Cold winter months lend themselves toward oven-ready pasta dinners
As winter rolls in, stock your pantry with whole grain pasta, grains, beans, and legumes. All of these ingredients can be used to make simple family casseroles that also hold up well in the freezer.
Cold winter months lend themselves toward oven-ready pasta dinners layered with cheese, root vegetables, and proteins such as ground beef, turkey, or soy. For quick deep-dish recipes, use precooked, dried lasagna-sheet pasta ready for baking. (They don’t have to be boiled first.) Simply layer these sheets in pans with ricotta cheese, mozzarella, and your favorite marinara sauce. Favorite chopped and sautéed vegetables can be added to your layered pasta dish, as can any ground protein such as beef, turkey, and chicken. Cook these in a sauté pan with fresh or dried Italian herbs and then layer with the pasta and cheese.
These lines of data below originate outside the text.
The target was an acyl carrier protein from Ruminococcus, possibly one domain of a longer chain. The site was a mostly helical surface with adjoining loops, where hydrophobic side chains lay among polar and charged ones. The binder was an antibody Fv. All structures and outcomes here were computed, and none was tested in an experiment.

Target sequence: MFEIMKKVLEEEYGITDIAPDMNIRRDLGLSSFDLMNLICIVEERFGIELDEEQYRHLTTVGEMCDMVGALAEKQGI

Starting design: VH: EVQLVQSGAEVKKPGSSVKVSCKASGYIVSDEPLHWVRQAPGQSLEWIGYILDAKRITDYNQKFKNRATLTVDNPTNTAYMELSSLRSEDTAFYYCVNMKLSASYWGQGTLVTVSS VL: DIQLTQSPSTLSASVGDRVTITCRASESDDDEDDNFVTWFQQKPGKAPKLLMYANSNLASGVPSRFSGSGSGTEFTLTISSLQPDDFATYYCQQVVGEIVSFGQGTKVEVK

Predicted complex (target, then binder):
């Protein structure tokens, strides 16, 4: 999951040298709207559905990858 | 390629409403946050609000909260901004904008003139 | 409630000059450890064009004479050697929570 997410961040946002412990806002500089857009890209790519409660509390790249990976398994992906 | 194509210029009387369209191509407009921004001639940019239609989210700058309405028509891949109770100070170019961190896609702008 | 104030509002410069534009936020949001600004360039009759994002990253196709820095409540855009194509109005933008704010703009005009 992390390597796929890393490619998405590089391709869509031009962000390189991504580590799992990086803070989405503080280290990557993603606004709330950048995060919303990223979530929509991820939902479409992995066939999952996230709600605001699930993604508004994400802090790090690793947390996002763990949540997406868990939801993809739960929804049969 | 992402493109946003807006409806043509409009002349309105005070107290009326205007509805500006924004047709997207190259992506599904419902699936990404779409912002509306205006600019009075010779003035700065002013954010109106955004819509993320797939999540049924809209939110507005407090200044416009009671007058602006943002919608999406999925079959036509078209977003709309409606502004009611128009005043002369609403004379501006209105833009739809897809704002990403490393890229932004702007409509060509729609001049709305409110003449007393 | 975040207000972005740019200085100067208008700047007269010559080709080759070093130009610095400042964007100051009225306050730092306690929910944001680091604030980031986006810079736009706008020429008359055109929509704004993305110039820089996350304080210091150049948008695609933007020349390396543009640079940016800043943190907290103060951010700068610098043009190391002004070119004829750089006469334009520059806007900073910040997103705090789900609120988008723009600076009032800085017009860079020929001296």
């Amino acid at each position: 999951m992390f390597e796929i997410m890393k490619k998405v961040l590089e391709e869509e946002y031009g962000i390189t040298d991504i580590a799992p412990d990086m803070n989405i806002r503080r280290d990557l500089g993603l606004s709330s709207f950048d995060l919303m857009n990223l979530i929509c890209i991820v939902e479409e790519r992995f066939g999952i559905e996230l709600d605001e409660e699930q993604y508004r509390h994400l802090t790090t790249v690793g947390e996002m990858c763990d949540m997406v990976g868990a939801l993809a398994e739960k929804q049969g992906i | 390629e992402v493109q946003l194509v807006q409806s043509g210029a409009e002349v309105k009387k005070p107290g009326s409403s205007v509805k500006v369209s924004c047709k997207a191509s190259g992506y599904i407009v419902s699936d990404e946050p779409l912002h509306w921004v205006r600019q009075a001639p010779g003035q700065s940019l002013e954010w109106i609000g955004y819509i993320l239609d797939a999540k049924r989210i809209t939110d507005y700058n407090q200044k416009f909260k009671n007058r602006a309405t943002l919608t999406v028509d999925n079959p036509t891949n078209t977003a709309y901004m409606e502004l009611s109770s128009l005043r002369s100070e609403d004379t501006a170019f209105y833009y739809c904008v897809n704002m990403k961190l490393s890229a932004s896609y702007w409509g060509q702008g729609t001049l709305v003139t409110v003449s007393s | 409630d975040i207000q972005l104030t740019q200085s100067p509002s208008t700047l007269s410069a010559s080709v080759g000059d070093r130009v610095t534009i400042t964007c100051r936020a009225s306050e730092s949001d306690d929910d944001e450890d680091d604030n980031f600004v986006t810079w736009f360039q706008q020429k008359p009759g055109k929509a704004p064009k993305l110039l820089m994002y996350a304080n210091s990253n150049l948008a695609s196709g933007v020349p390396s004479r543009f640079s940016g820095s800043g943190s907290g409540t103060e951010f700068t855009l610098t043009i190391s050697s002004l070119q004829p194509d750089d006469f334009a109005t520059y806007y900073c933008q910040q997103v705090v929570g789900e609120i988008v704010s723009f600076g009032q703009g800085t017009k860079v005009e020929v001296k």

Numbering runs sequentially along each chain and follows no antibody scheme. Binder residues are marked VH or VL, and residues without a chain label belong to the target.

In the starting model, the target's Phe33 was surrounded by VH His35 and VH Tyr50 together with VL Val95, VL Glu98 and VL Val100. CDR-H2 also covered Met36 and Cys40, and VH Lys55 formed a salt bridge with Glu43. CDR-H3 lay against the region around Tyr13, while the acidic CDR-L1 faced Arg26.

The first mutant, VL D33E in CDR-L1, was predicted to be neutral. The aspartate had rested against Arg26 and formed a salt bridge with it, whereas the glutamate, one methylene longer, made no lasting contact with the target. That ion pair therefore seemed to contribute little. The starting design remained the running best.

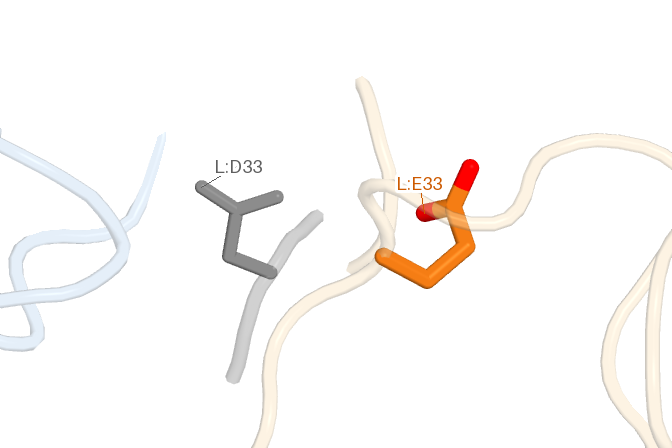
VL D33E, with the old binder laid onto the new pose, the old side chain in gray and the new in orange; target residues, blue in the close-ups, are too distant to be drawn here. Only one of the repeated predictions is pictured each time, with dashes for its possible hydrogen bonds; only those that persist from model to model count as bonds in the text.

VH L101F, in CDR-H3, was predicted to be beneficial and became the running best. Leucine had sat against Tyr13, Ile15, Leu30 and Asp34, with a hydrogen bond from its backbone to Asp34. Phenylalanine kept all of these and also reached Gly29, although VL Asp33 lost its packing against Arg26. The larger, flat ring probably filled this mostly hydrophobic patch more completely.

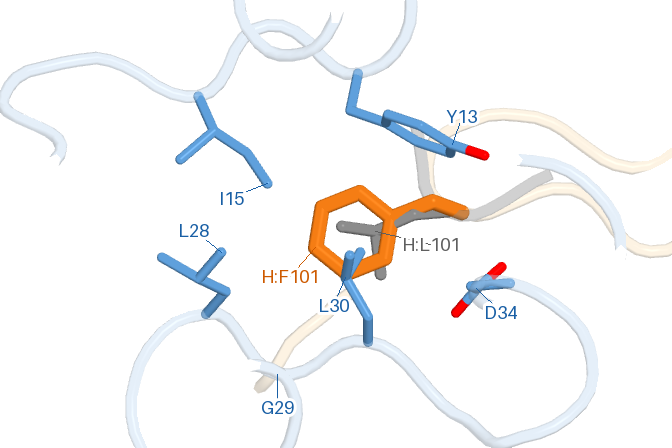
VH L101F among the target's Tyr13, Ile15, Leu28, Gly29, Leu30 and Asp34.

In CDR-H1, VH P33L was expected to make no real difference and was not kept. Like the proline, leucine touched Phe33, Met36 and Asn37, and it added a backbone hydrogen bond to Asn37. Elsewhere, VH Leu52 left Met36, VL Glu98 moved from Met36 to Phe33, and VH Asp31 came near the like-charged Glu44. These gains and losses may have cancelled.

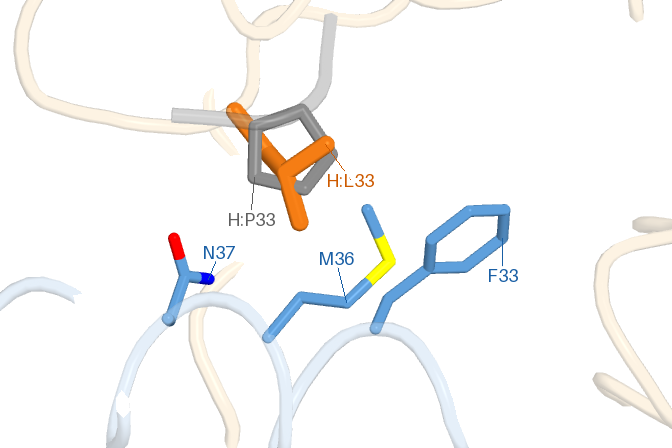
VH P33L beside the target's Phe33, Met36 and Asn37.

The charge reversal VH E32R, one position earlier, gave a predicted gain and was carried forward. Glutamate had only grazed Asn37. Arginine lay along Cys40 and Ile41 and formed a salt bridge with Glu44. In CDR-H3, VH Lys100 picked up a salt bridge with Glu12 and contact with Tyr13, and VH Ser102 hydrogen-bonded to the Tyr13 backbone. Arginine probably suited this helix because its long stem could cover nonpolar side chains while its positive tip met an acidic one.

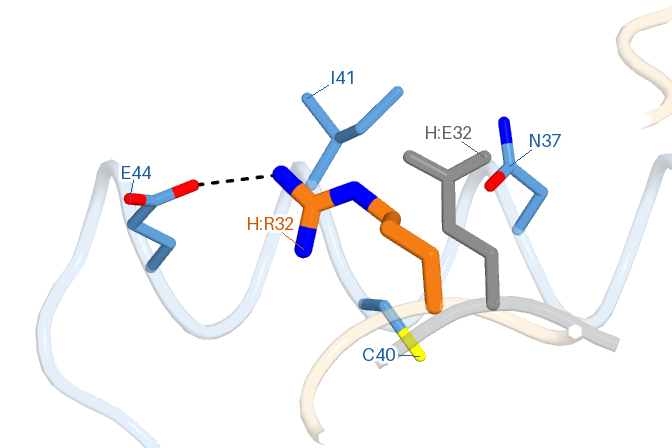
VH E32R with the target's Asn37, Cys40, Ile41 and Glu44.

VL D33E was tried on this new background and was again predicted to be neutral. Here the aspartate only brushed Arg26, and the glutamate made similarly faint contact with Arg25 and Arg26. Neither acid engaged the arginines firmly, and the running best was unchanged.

Use a shaped pasta instead of flat sheets for pasta al forno. Cook rigatoni, penne, or bowties so they’re firm to the bite (al dente) then use for the base of a lasagna-type dish in place of traditional lasagna sheets.
Grains such as rice, barley, and quinoa can be cooked and portioned in plastic bags, then frozen for ease all season. You may take them out of the freezer the day before incorporating into a recipe such as simple fried rice. Toss in cooked chicken, shrimp, tofu, and chopped vegetables and dinner will only take you minutes.
Beans and legumes are hearty and filling and they freeze very well. Burritos can be made by rolling cooked black, pinto, or kidney beans with cheese in whole grain tortilla or burrito skins, placed in freezer pans, and topped with cheese and salsa. All of these comfort foods can be made in large quantities, enough to last until spring returns.